I truly hope Jeremy and I have exerted “grace under pressure” throughout this, but we can’t be the judges of that. I’ve had some pretty hard days, days in fact that required medications to reign me back in (but that’s a topic for another day and involves a talk by President Monson given in conference). We feel very strongly the love and prayers from so many that lift us up and inspire us. I hope and pray that through our trial there is something we have done or exemplified that may help others in their lives.
 We’ve had specs of enlightenment along the way. At one point we were directed to view things from the birth father’s perspective and have compassion and love for him and to imagine the roles reversed.

Just recently we have been shown another piece of this puzzle that needs to be resolved in order to move on. There are some tender feelings that need to be addressed, some healing and changing of hearts and minds to replace the fear with Christ’s love in the hearts of our children.
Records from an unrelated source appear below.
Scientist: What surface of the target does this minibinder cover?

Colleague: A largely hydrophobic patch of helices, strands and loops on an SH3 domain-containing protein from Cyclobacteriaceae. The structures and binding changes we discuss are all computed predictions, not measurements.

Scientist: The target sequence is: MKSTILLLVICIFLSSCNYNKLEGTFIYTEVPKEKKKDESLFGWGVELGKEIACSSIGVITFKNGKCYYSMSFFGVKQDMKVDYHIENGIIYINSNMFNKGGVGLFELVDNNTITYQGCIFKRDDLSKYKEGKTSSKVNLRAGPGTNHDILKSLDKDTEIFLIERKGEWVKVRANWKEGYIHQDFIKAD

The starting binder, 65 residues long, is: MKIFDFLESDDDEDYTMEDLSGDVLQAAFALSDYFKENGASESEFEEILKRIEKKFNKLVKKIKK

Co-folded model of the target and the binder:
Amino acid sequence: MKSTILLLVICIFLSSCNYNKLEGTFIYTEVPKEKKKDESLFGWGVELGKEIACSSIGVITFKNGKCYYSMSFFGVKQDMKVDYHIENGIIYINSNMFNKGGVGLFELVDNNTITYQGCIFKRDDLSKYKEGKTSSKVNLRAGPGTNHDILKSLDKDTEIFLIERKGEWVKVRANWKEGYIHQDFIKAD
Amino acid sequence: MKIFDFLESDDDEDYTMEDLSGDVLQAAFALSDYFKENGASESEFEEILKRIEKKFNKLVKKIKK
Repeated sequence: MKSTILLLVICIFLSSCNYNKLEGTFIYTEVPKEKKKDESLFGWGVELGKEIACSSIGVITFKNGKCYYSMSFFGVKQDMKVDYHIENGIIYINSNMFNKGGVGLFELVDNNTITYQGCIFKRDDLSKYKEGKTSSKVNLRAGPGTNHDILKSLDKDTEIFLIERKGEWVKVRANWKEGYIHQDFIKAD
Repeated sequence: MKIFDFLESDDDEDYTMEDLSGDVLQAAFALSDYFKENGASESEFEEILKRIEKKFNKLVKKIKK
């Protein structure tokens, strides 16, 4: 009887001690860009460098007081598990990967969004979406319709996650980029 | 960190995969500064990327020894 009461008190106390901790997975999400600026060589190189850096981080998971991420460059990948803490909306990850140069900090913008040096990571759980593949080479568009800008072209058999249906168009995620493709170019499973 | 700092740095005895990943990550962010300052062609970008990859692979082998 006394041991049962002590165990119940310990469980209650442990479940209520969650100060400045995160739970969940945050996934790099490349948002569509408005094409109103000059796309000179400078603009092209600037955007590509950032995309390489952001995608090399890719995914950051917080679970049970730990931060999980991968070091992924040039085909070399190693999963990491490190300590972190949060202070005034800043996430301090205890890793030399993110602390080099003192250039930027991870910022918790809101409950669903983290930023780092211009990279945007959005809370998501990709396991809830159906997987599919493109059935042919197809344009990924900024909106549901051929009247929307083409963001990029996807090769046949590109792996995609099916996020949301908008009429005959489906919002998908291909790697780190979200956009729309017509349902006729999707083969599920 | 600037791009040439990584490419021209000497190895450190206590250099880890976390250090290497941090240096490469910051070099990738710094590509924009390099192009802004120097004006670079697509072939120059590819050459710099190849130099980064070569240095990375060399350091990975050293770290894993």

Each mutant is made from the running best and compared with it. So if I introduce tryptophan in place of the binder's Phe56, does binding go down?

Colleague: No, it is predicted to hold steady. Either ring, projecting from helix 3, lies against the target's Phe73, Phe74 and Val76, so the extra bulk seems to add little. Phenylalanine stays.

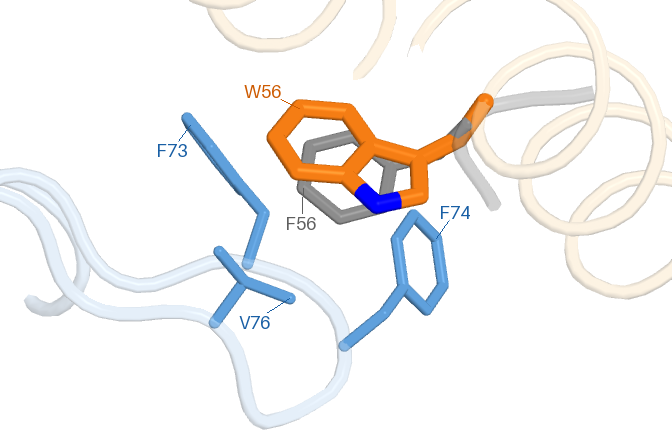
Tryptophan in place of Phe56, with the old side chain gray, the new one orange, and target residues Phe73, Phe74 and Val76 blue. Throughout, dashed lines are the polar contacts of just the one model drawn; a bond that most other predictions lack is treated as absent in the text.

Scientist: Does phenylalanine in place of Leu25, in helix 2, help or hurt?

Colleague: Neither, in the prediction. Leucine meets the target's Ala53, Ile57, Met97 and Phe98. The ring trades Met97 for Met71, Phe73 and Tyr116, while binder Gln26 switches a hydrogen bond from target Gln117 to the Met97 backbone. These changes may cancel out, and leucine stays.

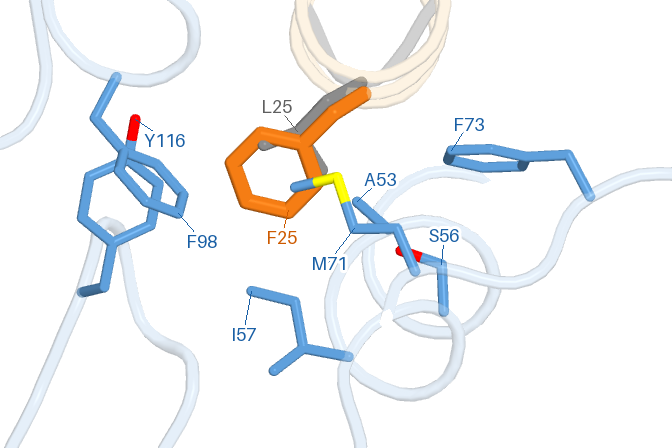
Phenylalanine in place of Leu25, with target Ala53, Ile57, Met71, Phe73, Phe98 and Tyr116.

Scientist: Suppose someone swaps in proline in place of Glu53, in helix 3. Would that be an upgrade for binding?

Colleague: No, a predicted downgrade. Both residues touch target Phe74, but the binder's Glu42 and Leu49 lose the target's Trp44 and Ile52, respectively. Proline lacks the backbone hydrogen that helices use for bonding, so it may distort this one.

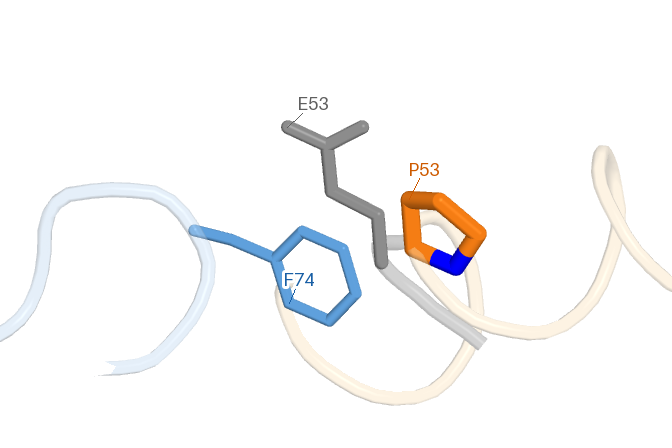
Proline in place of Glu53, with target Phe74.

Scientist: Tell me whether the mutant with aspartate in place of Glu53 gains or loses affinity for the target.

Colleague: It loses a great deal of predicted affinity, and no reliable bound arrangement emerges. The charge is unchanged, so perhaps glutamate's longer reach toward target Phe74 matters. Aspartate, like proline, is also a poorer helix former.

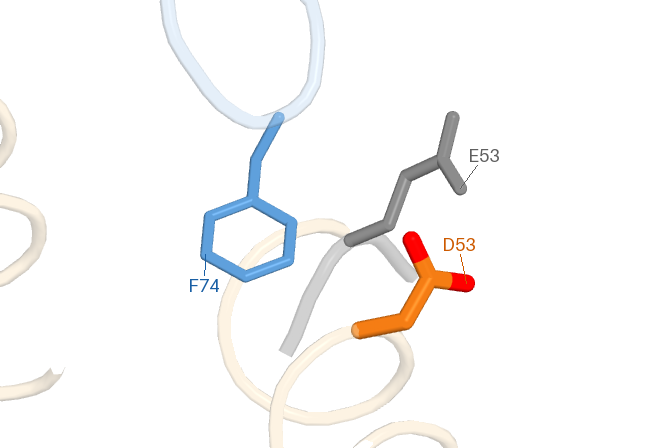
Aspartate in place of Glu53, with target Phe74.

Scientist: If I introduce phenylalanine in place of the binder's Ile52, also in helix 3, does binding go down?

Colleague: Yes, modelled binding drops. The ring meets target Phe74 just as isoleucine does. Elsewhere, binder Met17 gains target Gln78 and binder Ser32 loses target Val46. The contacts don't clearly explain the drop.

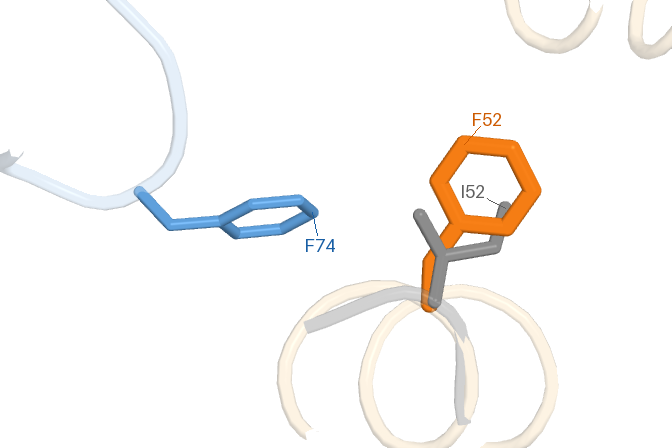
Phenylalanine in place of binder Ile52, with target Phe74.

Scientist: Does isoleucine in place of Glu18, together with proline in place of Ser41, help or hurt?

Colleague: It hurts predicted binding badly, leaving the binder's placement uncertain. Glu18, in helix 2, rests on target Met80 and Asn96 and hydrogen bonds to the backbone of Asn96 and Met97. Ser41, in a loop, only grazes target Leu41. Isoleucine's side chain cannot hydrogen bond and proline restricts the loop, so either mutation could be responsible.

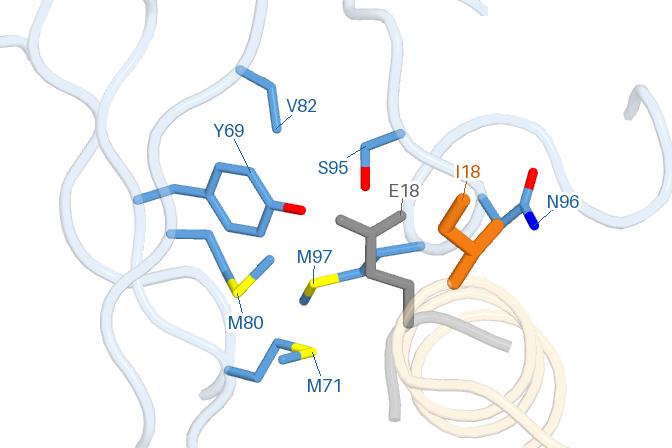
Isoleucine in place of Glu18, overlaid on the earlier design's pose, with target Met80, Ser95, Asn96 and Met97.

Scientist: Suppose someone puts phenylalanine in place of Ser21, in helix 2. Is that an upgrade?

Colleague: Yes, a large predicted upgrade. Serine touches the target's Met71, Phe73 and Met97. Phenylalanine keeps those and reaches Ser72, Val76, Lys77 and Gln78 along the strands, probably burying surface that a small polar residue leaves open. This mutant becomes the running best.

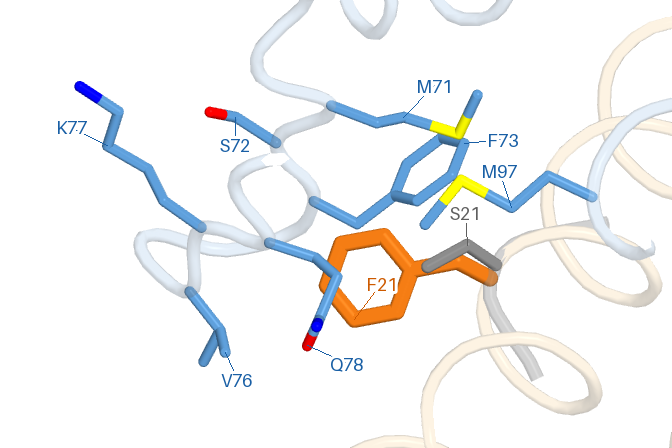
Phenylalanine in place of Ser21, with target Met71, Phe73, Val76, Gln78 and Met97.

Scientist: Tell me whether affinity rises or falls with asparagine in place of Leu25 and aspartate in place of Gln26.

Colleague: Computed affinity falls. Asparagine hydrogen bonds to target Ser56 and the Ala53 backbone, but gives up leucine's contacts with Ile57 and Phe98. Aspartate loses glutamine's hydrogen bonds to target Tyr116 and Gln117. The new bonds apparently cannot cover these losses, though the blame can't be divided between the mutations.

Like I said, our trial is not over, but we have at least found hope again and that is enough for now. I feel as though we are taking bigger steps with The Lord now than we were before.  I have felt compassion and love for all those involved and I know our eternal family will make it through this and will be protected and preserved. There is sure to be more pain and sadness along the way, but at least we have the light and knowledge we have been searching for and have answered unto the Lord, “Thy will be done.”